§ TASK TO COMPLETE
Whenever a line below includes the word "MVTYERVWDALTTTPAEADELHARSQLLHALTSLVHTRGWSVEEAARHLHLTAVRTELLIAGDINAFSLDELRALDDLTRTPGG", copy that line.

§ DATA FOR THE TASK

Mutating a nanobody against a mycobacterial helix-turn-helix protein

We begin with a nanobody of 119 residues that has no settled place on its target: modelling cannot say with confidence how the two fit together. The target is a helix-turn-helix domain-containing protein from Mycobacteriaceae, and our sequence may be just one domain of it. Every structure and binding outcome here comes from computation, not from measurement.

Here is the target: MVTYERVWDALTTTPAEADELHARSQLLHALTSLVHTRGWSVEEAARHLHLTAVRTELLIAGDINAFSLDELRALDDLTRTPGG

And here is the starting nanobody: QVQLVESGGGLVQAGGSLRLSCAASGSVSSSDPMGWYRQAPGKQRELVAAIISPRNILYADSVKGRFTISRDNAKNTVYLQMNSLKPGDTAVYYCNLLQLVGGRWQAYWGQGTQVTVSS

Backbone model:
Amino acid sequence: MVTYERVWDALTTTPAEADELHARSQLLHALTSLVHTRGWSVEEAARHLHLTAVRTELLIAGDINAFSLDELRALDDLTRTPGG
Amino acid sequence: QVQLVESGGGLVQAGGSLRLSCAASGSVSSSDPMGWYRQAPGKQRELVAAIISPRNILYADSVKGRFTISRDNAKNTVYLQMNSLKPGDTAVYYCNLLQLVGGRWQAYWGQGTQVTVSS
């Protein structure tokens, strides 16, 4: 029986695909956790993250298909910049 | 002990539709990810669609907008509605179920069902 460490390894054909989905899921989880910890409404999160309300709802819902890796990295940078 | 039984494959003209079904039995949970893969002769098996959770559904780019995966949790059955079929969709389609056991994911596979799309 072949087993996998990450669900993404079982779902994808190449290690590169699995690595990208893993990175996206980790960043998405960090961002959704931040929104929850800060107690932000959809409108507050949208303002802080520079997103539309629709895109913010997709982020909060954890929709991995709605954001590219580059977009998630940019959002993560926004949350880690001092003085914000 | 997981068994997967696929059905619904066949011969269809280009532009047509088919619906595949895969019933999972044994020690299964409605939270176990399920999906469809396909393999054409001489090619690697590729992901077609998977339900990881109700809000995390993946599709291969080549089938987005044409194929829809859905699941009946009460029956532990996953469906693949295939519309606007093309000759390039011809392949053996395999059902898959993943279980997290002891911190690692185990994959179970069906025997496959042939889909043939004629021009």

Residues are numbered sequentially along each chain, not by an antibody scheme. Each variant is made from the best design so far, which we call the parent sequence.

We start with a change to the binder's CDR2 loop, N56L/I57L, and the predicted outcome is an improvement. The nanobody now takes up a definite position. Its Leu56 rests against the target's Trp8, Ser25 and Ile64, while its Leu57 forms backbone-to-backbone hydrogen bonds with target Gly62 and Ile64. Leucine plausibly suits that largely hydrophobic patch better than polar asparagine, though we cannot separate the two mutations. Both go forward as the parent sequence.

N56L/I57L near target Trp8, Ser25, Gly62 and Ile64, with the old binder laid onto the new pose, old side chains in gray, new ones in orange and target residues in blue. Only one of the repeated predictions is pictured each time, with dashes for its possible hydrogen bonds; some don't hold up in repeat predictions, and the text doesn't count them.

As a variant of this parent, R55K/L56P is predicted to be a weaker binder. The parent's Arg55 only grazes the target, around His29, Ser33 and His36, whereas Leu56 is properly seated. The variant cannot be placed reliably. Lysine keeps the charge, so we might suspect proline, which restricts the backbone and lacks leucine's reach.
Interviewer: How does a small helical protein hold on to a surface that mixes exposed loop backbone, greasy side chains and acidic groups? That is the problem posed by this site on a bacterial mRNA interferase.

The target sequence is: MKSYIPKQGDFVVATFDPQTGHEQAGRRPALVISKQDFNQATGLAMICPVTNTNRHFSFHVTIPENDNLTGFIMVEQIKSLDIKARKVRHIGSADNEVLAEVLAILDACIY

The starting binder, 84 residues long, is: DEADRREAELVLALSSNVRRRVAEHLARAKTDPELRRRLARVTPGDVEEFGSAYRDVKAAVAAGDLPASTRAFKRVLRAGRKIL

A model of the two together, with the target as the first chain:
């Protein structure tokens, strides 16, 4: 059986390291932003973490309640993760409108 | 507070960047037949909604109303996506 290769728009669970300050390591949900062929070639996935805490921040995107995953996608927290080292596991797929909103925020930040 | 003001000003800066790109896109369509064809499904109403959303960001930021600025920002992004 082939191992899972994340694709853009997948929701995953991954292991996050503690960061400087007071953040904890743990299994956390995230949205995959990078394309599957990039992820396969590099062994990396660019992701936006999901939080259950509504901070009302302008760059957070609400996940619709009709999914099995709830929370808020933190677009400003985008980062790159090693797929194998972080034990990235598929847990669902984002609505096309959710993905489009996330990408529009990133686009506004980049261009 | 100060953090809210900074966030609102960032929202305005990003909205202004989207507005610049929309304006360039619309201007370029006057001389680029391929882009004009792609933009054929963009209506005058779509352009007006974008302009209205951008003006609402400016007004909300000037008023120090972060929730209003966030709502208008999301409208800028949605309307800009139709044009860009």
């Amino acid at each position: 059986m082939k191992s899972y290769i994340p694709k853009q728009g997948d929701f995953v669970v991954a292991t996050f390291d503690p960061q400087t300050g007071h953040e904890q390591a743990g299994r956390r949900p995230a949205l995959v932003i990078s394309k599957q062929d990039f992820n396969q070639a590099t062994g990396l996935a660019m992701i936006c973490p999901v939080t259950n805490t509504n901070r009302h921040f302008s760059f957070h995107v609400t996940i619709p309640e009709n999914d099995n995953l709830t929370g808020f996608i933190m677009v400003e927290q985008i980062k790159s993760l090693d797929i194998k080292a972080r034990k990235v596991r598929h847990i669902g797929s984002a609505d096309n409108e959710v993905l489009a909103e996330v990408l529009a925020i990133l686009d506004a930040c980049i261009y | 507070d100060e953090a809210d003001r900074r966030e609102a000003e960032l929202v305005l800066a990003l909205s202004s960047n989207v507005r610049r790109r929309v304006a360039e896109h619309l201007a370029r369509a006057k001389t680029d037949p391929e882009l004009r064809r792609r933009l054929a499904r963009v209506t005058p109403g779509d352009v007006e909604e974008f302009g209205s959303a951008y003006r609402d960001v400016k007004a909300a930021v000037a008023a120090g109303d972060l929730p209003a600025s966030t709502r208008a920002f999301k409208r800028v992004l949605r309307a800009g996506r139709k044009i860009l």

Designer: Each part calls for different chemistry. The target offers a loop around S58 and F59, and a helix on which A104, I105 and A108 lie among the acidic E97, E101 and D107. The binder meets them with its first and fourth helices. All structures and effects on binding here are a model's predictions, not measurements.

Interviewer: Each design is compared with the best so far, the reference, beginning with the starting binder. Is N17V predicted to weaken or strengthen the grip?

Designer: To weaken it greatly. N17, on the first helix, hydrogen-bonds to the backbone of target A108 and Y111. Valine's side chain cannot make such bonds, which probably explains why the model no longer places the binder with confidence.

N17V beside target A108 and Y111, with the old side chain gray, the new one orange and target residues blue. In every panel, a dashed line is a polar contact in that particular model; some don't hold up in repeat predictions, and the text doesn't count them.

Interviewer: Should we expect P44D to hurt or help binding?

* * *

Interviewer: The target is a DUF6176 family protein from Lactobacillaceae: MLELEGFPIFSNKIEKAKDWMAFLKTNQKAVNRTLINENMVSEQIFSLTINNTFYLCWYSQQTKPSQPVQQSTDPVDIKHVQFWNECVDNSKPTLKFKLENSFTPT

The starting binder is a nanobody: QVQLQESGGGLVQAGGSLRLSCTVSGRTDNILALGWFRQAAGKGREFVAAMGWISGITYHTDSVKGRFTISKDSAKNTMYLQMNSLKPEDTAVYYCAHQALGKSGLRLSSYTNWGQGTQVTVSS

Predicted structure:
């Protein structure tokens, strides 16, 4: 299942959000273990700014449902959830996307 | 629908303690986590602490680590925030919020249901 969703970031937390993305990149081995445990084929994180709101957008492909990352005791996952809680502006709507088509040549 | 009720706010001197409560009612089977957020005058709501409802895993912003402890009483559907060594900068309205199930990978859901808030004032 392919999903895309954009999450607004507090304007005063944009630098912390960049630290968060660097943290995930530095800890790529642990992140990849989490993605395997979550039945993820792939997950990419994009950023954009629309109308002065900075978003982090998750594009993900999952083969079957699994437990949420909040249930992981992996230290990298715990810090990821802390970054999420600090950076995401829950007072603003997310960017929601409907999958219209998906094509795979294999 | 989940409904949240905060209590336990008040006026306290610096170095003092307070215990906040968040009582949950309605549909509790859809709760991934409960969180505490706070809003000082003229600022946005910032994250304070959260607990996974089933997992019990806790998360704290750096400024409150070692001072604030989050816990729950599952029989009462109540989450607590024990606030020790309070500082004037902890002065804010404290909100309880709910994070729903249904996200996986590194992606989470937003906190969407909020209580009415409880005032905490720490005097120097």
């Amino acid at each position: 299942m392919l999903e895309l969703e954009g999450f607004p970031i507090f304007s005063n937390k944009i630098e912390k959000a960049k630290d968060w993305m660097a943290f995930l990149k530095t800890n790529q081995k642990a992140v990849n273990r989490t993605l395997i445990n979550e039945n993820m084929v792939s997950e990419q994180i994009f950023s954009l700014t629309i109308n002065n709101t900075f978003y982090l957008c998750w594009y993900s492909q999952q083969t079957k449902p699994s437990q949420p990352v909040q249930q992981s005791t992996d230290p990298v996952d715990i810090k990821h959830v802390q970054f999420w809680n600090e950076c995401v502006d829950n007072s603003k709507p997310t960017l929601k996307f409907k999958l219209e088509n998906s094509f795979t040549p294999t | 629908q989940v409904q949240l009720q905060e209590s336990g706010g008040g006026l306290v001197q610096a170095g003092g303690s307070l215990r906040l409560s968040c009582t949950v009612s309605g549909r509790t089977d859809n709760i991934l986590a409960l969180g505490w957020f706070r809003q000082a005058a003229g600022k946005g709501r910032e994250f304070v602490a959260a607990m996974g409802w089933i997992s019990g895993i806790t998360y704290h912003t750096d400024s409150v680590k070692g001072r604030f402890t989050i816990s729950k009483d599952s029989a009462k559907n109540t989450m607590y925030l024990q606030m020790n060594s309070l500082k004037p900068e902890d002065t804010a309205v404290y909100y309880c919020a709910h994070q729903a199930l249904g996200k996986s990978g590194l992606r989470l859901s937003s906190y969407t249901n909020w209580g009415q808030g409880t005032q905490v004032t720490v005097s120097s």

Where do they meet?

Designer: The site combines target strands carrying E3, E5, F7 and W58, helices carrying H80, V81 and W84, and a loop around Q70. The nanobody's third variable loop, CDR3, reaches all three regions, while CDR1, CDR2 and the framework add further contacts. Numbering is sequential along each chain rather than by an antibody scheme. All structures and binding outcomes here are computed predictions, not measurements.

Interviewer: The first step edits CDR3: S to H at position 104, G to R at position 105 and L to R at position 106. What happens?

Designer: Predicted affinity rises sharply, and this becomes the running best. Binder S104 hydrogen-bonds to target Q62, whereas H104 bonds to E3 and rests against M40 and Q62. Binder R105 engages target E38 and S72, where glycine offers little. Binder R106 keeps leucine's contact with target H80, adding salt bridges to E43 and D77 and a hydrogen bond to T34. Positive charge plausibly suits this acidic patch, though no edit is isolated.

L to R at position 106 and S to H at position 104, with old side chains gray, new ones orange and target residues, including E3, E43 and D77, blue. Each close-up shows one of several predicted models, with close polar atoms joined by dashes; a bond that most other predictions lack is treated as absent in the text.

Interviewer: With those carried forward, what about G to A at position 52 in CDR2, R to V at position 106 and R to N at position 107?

--

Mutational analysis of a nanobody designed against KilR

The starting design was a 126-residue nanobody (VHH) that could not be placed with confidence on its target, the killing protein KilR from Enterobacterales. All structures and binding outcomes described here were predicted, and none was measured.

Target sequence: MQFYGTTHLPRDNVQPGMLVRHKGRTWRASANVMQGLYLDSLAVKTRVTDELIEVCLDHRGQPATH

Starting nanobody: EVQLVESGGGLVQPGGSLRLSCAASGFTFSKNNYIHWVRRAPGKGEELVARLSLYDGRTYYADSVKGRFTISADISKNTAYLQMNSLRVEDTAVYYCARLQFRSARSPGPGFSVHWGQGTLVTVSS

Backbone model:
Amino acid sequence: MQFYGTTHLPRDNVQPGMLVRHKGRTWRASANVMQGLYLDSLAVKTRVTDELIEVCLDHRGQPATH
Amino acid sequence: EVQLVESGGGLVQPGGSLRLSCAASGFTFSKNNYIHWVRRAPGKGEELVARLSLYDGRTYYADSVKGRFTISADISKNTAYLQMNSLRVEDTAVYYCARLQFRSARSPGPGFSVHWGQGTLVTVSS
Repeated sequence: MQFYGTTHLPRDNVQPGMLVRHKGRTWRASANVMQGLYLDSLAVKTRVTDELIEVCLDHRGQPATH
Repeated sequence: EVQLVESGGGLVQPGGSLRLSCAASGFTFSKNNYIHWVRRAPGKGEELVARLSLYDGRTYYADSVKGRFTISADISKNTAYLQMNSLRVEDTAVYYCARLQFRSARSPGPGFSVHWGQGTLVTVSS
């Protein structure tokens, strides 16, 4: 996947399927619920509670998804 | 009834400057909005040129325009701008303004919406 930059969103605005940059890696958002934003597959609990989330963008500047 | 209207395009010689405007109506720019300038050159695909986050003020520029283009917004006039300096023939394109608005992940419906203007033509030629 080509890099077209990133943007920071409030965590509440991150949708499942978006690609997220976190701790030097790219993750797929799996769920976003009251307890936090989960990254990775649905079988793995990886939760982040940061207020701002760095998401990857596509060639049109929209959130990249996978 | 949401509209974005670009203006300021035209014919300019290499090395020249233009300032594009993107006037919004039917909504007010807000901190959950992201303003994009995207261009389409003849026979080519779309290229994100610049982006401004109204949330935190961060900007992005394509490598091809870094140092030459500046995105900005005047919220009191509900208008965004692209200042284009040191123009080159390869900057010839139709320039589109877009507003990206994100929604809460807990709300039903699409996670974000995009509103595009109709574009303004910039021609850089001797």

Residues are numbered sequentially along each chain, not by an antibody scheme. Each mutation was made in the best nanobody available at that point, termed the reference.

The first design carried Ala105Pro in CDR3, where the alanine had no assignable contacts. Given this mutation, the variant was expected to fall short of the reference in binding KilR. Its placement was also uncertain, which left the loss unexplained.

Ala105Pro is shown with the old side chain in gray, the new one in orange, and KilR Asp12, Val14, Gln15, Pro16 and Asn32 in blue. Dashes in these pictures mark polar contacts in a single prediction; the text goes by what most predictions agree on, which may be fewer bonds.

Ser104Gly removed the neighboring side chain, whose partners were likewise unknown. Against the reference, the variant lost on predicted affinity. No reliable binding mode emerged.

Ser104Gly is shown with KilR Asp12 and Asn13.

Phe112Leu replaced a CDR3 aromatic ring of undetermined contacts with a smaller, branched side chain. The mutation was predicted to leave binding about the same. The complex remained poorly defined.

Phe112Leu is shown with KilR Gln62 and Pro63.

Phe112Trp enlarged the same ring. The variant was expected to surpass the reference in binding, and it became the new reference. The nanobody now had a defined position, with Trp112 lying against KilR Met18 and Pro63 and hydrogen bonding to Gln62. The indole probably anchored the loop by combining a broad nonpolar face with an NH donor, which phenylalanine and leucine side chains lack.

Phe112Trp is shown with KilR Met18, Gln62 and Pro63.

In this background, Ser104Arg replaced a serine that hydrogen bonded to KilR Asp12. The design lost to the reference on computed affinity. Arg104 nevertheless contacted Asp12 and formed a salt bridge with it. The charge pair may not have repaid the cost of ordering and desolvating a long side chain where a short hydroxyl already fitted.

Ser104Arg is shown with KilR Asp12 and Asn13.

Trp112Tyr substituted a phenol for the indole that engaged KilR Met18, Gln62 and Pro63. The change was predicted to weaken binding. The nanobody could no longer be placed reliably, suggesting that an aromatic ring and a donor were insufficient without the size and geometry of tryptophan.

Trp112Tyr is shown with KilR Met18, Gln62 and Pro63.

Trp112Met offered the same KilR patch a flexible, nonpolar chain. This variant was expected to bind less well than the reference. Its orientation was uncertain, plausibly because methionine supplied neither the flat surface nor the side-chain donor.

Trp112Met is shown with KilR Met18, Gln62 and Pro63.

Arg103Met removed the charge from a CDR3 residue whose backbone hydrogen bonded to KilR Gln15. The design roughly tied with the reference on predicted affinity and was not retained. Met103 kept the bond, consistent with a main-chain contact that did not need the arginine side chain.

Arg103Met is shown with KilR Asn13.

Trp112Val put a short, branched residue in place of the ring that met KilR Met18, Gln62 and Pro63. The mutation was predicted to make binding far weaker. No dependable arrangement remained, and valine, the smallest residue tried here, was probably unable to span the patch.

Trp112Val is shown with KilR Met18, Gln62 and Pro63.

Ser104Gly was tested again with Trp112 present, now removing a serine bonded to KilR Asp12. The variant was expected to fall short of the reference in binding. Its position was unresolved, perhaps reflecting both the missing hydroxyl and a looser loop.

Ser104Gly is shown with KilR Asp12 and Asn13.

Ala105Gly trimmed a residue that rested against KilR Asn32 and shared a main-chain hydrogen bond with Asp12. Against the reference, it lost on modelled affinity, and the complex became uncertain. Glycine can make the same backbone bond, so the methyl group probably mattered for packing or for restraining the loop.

§ EXERCISE RESULT
Here is the target: MVTYERVWDALTTTPAEADELHARSQLLHALTSLVHTRGWSVEEAARHLHLTAVRTELLIAGDINAFSLDELRALDDLTRTPGG
Amino acid sequence: MVTYERVWDALTTTPAEADELHARSQLLHALTSLVHTRGWSVEEAARHLHLTAVRTELLIAGDINAFSLDELRALDDLTRTPGG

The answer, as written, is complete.